I think quite a bit about space travel and the speeds required to explore other planets and even solar systems beyond our own (we have a long way to go). I’ve written before that robots will likely need to be used in the near future for this however I’ve often wondered what effects ultra-high speeds have on humans and spacecraft. I thought a good place to start would be the sound barrier since we have a pretty good idea of what this entails. Here’s what I’ve discovered so far.
What is the Sound Barrier?
As airplanes developed through history for faster and safer flight, there appeared to be a barrier that would endanger flight at transonic airspeeds (airspeeds just below, at and a little above the speed of sound). The planes would buffet severely, local shockwaves would form and the aircraft would drastically lose its stability.
Breaking the sound barrier would then interpret into aircraft breaking this barrier of violent buffet and speeding into supersonic flight. Chuck Yeager, in the Bell X-1, was the first one to break the sound barrier (officially credited) on 14th October, 1947.
Speeding Through the Sound Barrier
A plane accelerating through the air, flying straight and level, with the intention of breaking the sound barrier would have the following affects:
- As the airplane moves through the air, it would disturb the molecules of air immediate to it.
- These molecules of air would then transmit the disturbance to other molecules.
- Transmission of vibrational energy through the molecules of air will form a wave of disturbance (pressure wave).
- This pressure wave is much similar to that of ripples formed when a stone is thrown into a pond of stagnant water.
- Since the aircraft is flying at subsonic speeds, the pressure waves it generates in the form of ripples, remain equally spaced and travel in all directions.
- As the aircraft accelerates, this distance between the pressure waves ahead of it, starts to decrease.
- When the aircraft attains the speed of sound, the distance between the pressure waves ahead is so small that they form a single wave referred to as a Mach wave.
- No further waves are now formed ahead of the Mach wave, since the speed at which these pressure waves emanate from the aircraft (speed of sound) is equal to the true airspeed of the aircraft itself.
The Sonic Boom – Supersonic Aircraft
An aircraft flying at subsonic speeds generates pressure waves in all directions. The waves generated ahead of the aircraft travel to the surface of the earth and the observer listens to the sound of the aircraft flying through the air, which apparently gets louder and louder as the aircraft approaches.
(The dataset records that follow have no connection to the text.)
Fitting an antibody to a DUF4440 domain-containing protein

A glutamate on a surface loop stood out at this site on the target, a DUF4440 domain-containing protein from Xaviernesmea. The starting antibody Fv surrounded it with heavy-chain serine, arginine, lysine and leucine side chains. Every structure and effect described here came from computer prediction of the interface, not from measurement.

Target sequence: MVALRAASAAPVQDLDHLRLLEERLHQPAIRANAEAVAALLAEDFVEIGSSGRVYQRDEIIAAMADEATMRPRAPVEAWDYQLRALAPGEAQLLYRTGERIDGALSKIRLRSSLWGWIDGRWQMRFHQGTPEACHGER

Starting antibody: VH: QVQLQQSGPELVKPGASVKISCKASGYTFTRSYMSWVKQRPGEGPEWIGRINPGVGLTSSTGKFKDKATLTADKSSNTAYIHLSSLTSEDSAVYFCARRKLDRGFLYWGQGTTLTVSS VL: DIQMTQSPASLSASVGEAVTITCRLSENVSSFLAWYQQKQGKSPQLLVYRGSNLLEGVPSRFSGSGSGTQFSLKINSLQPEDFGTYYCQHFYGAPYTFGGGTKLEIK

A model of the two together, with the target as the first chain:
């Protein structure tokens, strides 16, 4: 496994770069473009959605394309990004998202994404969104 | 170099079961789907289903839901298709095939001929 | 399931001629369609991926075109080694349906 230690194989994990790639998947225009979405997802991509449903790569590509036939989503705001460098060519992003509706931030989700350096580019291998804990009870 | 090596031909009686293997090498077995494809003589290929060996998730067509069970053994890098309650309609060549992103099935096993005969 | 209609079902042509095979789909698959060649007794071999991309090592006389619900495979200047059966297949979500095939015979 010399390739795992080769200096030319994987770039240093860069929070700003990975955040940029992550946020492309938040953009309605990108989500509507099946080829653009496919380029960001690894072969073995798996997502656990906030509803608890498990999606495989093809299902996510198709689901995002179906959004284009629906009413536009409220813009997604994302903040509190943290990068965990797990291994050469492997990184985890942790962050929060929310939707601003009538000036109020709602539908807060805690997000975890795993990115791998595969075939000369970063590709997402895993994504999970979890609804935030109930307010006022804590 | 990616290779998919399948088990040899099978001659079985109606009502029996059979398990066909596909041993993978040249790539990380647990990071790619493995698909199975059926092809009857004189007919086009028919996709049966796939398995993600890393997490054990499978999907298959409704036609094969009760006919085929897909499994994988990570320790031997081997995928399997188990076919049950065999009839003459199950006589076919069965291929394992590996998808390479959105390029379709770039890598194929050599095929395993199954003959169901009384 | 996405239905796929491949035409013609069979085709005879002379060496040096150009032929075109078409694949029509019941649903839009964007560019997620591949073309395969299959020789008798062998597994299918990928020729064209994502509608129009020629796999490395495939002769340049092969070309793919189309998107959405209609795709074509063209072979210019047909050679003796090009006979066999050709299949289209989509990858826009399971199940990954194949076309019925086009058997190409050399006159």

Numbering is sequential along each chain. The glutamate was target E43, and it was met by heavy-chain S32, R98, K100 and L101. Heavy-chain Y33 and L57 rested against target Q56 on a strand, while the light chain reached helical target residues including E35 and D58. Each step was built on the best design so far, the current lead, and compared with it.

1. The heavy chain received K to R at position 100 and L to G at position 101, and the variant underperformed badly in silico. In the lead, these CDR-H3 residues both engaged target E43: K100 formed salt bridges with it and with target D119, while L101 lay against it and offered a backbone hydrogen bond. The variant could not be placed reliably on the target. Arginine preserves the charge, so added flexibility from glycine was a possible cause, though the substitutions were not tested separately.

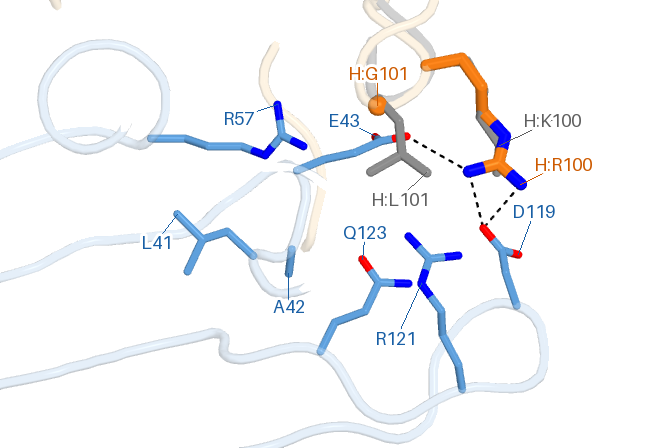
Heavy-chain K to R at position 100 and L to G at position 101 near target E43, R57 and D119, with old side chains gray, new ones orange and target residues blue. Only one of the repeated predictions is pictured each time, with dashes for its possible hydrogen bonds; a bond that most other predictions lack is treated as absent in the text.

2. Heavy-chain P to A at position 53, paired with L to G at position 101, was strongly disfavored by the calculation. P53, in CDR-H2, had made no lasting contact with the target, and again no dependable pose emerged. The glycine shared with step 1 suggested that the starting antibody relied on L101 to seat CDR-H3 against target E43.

However, an aircraft flying at supersonic speeds would generate pressure waves in a pattern much similar to the wake produced by a boat. The water ahead of the boat remains unaffected right up to the moment when the boat directly influences it. These pressure waves trail down, behind the aircraft, in the form of cone-shaped wake (also referred to as the Mach cone).
The sonic boom occurs when the downward-proceeding parabolic edge of the Mach cone strikes the surface of the earth, where the observer hears a loud instantaneous boom, after the aircraft has passed over.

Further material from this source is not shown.